Girard adds that you should skip your normal exercise routine when you've got a cold. In fact, he says, if you're feeling pretty bad, you should just head for bed.
"I usually recommend people stay indoors and stay warm when they have a cold" says Girard. If nothing else, staying warm may make you feel more comfortable, especially if you have a fever.
Use a saltwater wash.
The inflammation and swelling in the nose during a cold is caused by molecules called cytokines, or lymphokines, which are made by the lymphocytes, explains Stephen R. Jones, M.D., chief of medicine at Good Samaritan Hospital and Medical Center in Portland, Oregon. "Recent evidence has shown that if we can wash out those cytokines, it reduces the swelling and fluid production." Jones recommends filling a clean nasal-spray bottle with dilute salt water (one level teaspoon salt to one quart water) and spraying each nostril three or four times. Repeat five to six times per day.

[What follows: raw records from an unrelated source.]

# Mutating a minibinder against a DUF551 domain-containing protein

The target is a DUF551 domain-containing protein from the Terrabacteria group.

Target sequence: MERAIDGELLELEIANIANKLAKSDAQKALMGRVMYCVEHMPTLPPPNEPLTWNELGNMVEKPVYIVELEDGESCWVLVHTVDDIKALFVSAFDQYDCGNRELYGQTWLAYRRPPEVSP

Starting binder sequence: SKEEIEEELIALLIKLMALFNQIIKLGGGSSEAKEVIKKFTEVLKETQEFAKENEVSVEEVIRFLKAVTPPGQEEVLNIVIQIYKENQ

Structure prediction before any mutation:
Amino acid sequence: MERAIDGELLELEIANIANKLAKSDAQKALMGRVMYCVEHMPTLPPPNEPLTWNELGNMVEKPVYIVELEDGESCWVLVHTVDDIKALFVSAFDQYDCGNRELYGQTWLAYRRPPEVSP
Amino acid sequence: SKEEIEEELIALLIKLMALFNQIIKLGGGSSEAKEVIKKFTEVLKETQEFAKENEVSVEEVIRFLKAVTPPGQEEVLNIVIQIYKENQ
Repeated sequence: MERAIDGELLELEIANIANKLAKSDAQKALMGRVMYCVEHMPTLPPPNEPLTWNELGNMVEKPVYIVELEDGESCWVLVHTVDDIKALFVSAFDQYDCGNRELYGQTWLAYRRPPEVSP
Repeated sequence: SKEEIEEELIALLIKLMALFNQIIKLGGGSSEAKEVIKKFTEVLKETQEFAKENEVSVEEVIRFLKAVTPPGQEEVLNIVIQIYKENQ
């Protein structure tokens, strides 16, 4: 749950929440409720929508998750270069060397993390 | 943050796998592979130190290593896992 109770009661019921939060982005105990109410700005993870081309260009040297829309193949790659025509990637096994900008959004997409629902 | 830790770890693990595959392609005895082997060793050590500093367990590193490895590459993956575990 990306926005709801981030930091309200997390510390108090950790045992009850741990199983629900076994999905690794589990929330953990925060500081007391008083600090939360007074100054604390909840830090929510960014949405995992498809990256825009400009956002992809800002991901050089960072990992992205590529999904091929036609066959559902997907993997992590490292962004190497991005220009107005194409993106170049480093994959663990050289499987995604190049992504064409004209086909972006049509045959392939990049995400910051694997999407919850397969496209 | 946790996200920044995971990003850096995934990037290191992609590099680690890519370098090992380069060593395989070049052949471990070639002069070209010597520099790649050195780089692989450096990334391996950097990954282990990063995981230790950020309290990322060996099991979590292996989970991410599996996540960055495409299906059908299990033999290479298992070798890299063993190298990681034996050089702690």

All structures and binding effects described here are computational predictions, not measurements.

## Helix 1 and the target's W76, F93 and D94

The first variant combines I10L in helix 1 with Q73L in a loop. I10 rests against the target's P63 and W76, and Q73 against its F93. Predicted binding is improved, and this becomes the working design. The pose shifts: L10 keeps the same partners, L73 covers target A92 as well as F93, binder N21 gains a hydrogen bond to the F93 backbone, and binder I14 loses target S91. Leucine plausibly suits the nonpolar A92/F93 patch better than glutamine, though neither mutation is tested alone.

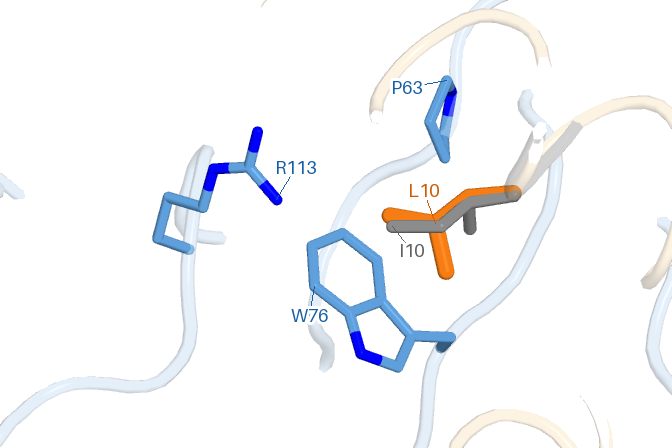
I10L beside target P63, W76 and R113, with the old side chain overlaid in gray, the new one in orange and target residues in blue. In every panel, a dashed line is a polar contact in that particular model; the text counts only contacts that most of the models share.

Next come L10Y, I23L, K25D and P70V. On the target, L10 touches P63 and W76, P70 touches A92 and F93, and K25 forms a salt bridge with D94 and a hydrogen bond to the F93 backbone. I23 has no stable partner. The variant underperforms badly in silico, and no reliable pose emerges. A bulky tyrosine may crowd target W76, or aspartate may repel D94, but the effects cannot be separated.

Girard says gargling with warm salt water (a quarter teaspoon salt in four ounces warm water) every one to two hours can soothe your sore throat. "Salt water is an astringent that is very soothing to the inflamed tissues, and it tends to loosen mucus," he says.
Consider vitamin C.
Although studies suggest that vitamin C may boost the body's immune system, the use of this vitamin in treating colds is still controversial. Many physicians don't recommend vitamin C as a cold remedy. Others, including cold researcher Elliot Dick, Ph.D., chief of the Respiratory Virus Research Laboratory at the University of Wisconsin-Madison, have found that taking 2,000 milligrams or more of vitamin C daily can lessen the severity of cold symptoms.
If you do decide to try boosting your vitamin C intake during a cold, don't overdo it. While vitamin C has been found to be relatively safe at doses of up to 10,000 milligrams per day, some people find vitamin C causes diarrhea at or above the 10,000-milligram level. Perhaps the safest way to get more vitamin C is to choose vitamin C-rich foods more often. For example, since you'll need to increase your fluid intake while you have a cold, fill some of that requirement with orange juice.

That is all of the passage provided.